Wednesday, March 2, 2011

Naming the Bones, by Louise Welsh ($14.95)

There's not much action -- in a mystery/thriller sense -- until the very end, but British author Louise Welsh gives us a good dose of suspense throughout the book. There's a sustained note of dread overlying her tale of a young-ish academic whose projected biography of a long-dead poet is at a standstill.

Professor Murray Watson has the job he has always wanted in Glasgow, Scotland, but he remains discontented. His frustration has led him into a dead-end affair with a fellow academic, who also happens to be married to the head of his department. His brother, Jack, is an artist, and when Murray attends Jack's opening exhibition for his current work, he discovers that Jack has used a family tragedy as his inspiration. Although he's angry at his lover for dumping him, at his brother for exposing his family's low point, at each block in the road to discovering more about poet Archie Lunan, instead of throwing in the towel on all counts, Murray doggedly seeks to pull in the threads of Archie's life. Of course, he has to accomplish this around frequent drinking bouts.

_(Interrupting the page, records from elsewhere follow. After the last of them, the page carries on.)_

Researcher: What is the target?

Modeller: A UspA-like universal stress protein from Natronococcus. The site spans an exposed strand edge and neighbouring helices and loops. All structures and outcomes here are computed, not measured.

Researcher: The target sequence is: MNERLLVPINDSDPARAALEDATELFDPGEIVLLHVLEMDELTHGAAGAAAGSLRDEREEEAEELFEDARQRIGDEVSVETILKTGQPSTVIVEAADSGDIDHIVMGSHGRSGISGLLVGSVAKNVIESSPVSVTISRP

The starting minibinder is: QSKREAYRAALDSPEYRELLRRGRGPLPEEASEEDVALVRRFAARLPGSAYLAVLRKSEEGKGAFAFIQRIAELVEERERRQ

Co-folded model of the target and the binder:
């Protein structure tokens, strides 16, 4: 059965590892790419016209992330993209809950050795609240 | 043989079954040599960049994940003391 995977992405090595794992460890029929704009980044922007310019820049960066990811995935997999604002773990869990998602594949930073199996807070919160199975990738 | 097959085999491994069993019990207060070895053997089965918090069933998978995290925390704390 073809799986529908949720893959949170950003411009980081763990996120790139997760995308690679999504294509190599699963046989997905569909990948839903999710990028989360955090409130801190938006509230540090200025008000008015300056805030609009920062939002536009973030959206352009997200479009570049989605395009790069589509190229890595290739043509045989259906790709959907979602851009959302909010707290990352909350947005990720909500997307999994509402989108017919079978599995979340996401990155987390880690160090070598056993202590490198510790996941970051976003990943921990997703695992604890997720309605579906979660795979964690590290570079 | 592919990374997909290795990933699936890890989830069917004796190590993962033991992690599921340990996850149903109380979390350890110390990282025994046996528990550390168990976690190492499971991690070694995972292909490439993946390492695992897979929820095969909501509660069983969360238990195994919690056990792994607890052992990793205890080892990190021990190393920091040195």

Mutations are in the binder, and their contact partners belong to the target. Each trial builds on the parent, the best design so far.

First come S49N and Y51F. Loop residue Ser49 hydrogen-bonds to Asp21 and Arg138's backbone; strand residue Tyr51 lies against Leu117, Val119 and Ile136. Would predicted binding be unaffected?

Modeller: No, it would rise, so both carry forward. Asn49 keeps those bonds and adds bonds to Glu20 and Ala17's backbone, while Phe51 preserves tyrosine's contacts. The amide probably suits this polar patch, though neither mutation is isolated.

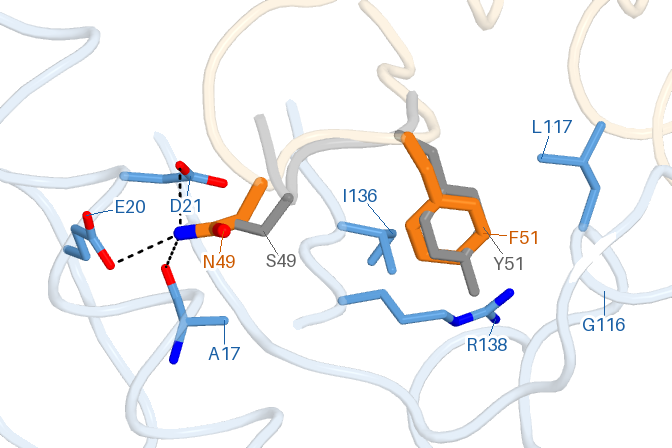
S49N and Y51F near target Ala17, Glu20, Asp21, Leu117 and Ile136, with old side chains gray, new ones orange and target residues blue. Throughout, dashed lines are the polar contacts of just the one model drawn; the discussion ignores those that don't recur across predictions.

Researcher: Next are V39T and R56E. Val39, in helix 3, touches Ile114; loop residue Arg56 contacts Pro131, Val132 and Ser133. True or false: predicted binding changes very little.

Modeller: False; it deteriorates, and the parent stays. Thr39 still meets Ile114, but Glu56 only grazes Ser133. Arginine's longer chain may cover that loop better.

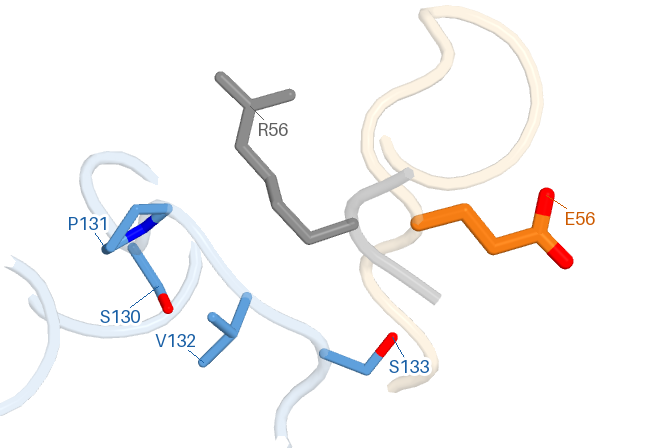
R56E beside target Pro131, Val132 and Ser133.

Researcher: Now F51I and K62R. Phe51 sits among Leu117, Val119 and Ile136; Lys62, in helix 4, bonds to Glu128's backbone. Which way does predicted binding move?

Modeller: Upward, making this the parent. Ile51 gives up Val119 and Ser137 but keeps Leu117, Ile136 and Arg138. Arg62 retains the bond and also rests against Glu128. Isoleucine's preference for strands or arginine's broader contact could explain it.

When he was still a young man, having achieved some success with a book of poetry in the 1970s, Archie sailed onto a stormy sea one night and was never seen again. Murray's prize interview would be with Archie's former girlfriend, Christie Graves, who lives on a remote Scottish island, but she's not interested in talking with him. In the process of conducting his research, Murray brings to light some hidden relationships and mysteries but, with the exception of Archie, there's nary a dead body in sight. Then Murray learns that another researcher, who was looking into suicidal patterns, died in a car accident on the little island where Christie lives. Unlike Murray, he had managed somehow to secure an interview with Christie.

Was Archie murdered? Was the other researcher murdered after uncovering something unsavory? At the risk of his life, should Murray pursue an interview with Christie? In his academic world, who are his friends and who are his enemies? In the end, we discover that nothing is as it first seemed, and this is where Welsh excels. She slowly teases out the real story of a poet and his group of friends, and the madness that sometimes grips people when joy should be there instead.

Louise Welsh tells a finely twisted tale, creates a stunningly ominous setting, and makes Murray Watson a sympathetic and very human character.

1 comment:

  1. Sometimes I look at other reviews after I've written mine. I reallly liked this one -- http://jim-murdoch.blogspot.com/2010/03/naming-bones.html -- but don't read it until after you've read the book. It gives a little too much away! (I often find myself writing in a convoluted way so I won't give away too many plot points!)